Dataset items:
· · ·

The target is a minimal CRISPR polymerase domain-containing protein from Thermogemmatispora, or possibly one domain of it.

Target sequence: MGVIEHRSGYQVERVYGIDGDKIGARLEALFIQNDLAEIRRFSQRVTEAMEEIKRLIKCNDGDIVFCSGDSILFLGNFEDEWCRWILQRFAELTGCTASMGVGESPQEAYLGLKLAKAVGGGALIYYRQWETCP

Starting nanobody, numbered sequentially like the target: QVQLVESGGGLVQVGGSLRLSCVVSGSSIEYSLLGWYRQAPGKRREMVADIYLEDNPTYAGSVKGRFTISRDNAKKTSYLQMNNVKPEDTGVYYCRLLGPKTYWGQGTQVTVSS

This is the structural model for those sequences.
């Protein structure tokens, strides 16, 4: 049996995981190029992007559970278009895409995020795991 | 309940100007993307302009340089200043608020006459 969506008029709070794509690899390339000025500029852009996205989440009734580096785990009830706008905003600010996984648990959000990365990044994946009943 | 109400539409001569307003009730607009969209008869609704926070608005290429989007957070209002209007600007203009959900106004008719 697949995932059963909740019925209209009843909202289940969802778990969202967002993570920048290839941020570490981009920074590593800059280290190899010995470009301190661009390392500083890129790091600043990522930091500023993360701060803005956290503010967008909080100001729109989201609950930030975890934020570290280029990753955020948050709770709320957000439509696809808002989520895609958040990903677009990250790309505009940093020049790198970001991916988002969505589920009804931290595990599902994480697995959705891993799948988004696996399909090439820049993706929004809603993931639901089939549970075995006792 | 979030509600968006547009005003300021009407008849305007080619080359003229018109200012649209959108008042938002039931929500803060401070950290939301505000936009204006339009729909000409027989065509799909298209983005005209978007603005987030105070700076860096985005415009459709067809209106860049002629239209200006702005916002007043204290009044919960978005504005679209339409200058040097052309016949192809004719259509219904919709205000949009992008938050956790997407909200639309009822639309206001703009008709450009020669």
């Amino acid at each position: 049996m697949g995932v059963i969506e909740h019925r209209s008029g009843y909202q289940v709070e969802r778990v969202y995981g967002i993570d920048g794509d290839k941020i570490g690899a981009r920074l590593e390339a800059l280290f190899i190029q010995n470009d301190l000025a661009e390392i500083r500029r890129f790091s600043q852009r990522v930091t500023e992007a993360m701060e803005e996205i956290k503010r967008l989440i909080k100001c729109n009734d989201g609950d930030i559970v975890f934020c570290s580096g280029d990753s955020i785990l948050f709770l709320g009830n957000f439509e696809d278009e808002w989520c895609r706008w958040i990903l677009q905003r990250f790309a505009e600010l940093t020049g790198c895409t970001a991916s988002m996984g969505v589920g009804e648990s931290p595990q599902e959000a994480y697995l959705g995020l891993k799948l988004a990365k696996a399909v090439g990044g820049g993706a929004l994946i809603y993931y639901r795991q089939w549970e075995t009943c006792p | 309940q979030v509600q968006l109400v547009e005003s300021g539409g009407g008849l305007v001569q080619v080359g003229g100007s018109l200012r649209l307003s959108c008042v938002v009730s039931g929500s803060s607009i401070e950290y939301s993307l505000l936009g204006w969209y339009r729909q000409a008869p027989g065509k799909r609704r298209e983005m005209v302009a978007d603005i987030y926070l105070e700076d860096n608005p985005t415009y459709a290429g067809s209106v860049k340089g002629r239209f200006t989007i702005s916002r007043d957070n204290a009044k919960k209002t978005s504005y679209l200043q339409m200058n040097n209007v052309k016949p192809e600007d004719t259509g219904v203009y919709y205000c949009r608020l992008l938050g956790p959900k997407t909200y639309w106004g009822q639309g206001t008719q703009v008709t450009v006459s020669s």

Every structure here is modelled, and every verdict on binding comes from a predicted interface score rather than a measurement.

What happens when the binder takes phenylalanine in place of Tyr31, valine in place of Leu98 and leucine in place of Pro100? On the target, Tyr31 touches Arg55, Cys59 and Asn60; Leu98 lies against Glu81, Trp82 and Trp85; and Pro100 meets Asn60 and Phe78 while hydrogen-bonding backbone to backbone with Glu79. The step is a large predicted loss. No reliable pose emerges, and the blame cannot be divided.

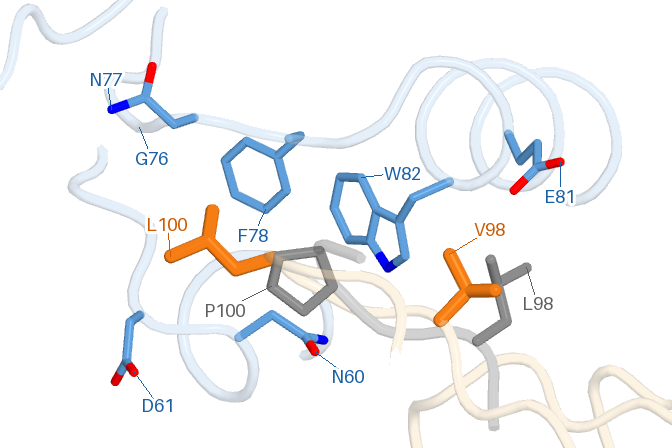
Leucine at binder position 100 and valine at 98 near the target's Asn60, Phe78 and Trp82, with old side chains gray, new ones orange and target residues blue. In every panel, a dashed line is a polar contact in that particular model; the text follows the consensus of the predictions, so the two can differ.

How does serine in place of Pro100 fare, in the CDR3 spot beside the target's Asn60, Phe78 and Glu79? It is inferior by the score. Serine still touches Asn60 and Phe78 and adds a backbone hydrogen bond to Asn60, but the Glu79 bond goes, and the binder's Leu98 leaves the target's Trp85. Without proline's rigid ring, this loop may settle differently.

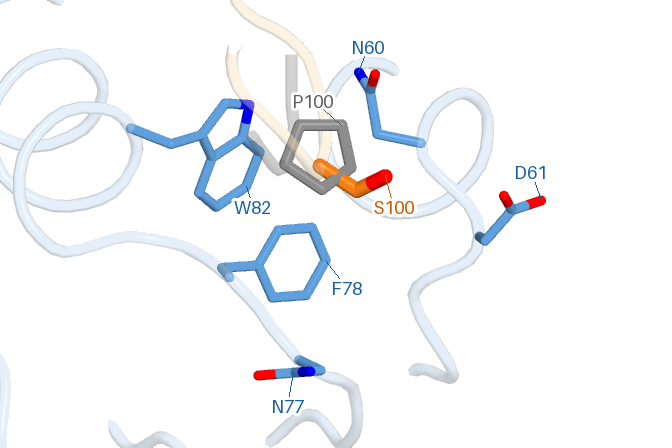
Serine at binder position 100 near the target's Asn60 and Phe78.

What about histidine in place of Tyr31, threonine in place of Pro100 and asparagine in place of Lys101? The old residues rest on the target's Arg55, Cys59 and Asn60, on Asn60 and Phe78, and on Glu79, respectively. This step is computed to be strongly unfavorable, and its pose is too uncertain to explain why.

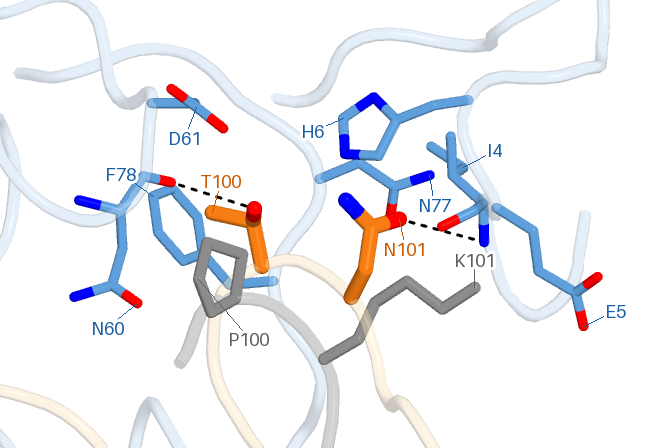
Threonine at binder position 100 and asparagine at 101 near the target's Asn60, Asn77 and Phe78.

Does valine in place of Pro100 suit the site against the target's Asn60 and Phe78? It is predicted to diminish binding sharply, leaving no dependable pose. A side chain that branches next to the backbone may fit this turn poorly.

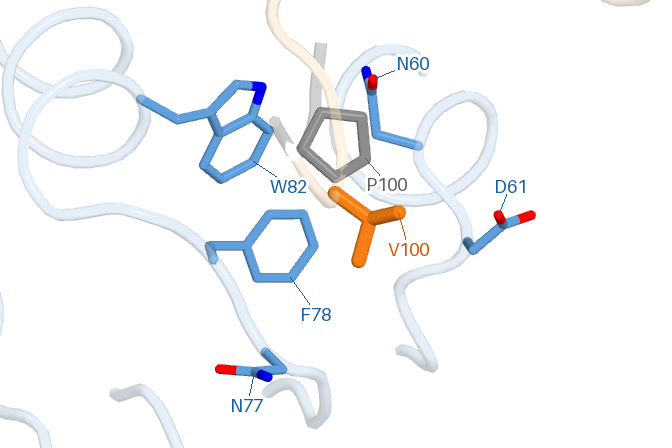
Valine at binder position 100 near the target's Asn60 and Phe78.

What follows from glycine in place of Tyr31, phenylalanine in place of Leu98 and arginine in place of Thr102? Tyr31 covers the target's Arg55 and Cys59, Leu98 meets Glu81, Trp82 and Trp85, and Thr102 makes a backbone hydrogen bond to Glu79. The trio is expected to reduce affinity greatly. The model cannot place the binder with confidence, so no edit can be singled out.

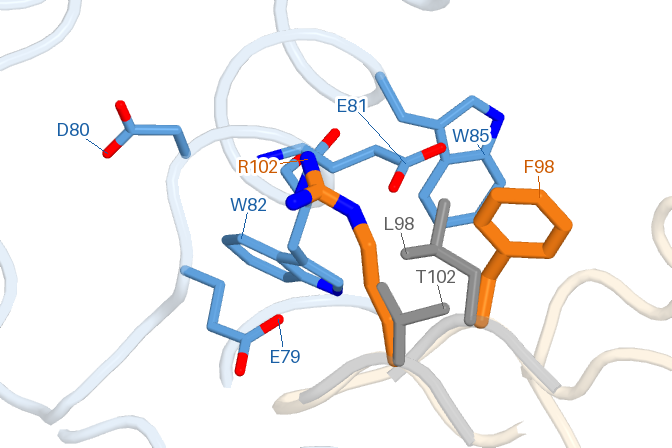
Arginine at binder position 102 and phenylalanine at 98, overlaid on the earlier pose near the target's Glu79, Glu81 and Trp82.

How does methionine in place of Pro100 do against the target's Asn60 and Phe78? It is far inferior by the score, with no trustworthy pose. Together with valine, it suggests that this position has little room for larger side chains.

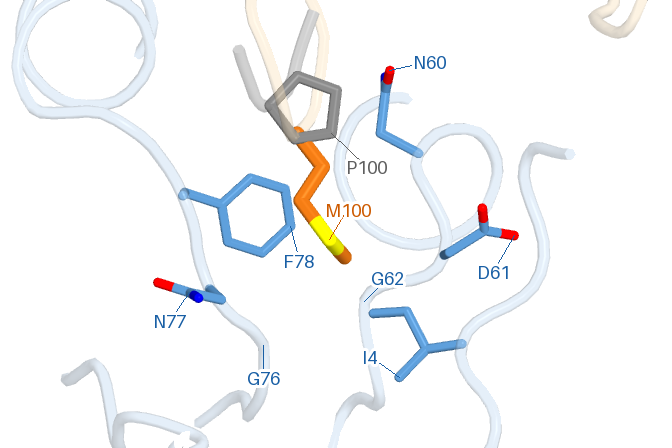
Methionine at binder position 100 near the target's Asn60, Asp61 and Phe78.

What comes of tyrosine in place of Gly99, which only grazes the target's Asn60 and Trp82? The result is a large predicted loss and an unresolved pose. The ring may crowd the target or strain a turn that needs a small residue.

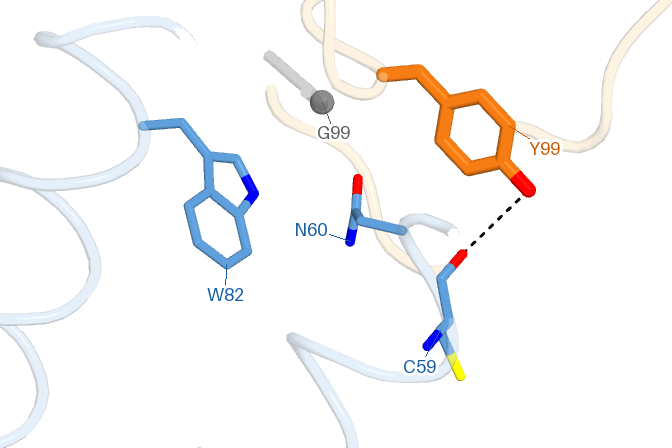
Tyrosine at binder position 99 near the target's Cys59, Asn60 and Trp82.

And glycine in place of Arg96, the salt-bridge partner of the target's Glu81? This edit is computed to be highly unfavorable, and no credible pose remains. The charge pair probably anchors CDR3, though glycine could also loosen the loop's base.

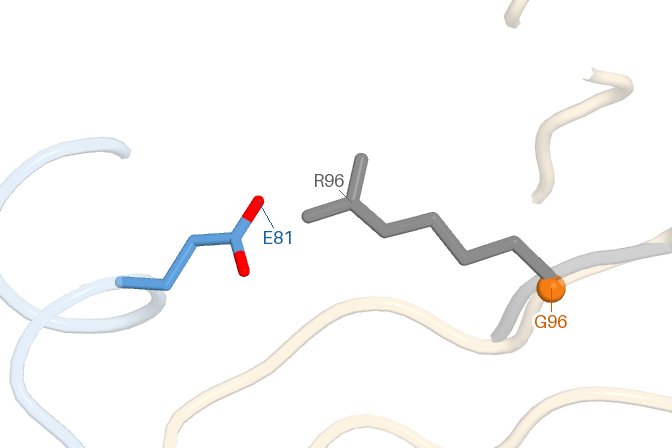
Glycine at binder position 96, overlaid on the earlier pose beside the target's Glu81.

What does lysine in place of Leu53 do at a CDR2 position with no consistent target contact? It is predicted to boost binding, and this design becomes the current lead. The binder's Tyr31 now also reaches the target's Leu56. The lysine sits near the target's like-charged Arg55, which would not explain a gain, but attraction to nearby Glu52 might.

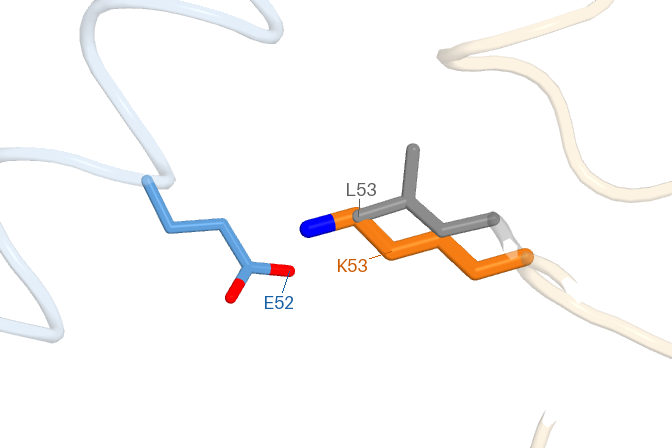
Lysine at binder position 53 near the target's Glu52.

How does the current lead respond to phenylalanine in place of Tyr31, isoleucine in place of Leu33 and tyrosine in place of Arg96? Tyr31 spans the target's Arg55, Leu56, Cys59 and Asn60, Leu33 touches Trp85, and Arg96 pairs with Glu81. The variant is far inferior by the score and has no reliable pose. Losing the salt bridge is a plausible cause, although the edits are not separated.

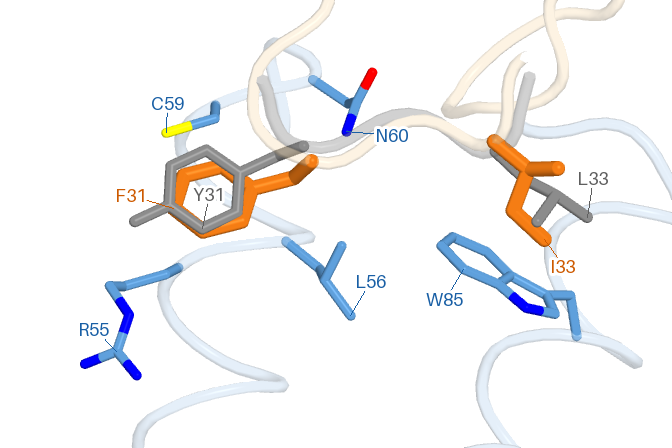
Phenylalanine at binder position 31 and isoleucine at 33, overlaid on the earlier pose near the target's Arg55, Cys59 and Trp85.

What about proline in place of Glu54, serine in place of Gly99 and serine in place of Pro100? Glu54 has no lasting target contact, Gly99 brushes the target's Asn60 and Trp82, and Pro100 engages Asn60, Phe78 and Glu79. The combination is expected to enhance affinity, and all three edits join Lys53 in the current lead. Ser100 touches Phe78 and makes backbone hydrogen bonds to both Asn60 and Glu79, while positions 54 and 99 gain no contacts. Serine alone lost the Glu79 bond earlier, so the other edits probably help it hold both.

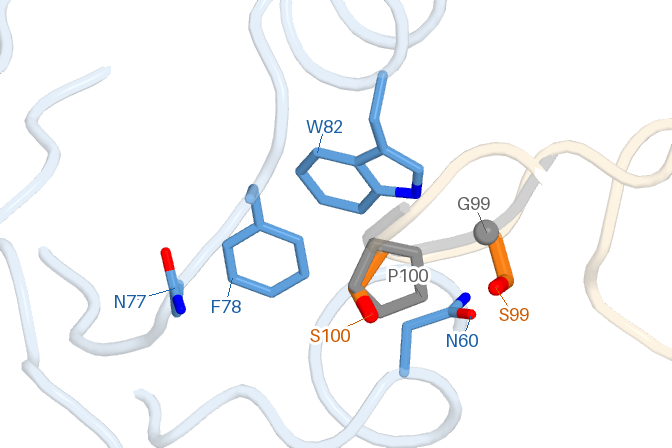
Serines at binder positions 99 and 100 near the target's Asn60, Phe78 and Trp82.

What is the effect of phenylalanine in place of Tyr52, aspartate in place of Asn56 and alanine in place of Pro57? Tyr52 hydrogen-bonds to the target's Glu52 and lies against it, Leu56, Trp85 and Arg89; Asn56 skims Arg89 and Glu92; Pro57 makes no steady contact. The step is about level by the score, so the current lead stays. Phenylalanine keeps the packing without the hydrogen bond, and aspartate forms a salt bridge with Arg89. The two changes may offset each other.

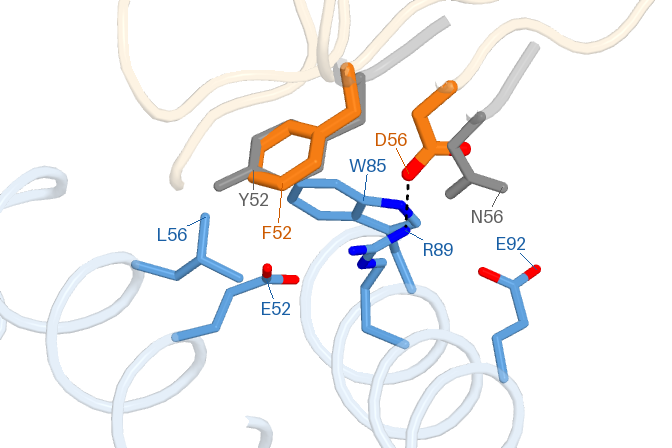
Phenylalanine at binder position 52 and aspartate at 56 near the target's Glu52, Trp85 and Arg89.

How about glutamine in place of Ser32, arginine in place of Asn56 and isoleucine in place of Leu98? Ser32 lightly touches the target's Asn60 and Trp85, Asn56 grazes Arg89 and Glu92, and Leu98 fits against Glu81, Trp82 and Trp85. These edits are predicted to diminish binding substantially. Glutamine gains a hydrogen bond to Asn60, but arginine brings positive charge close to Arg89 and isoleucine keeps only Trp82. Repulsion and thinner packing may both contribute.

· · ·

What the task requires - Repeat only the stretch of data above that runs from the line with "What about histidine" to the line with "Does valine in". Keep both end lines; exclude pictures.

Exercise response -
What about histidine in place of Tyr31, threonine in place of Pro100 and asparagine in place of Lys101? The old residues rest on the target's Arg55, Cys59 and Asn60, on Asn60 and Phe78, and on Glu79, respectively. This step is computed to be strongly unfavorable, and its pose is too uncertain to explain why.

Threonine at binder position 100 and asparagine at 101 near the target's Asn60, Asn77 and Phe78.

Does valine in place of Pro100 suit the site against the target's Asn60 and Phe78? It is predicted to diminish binding sharply, leaving no dependable pose. A side chain that branches next to the backbone may fit this turn poorly.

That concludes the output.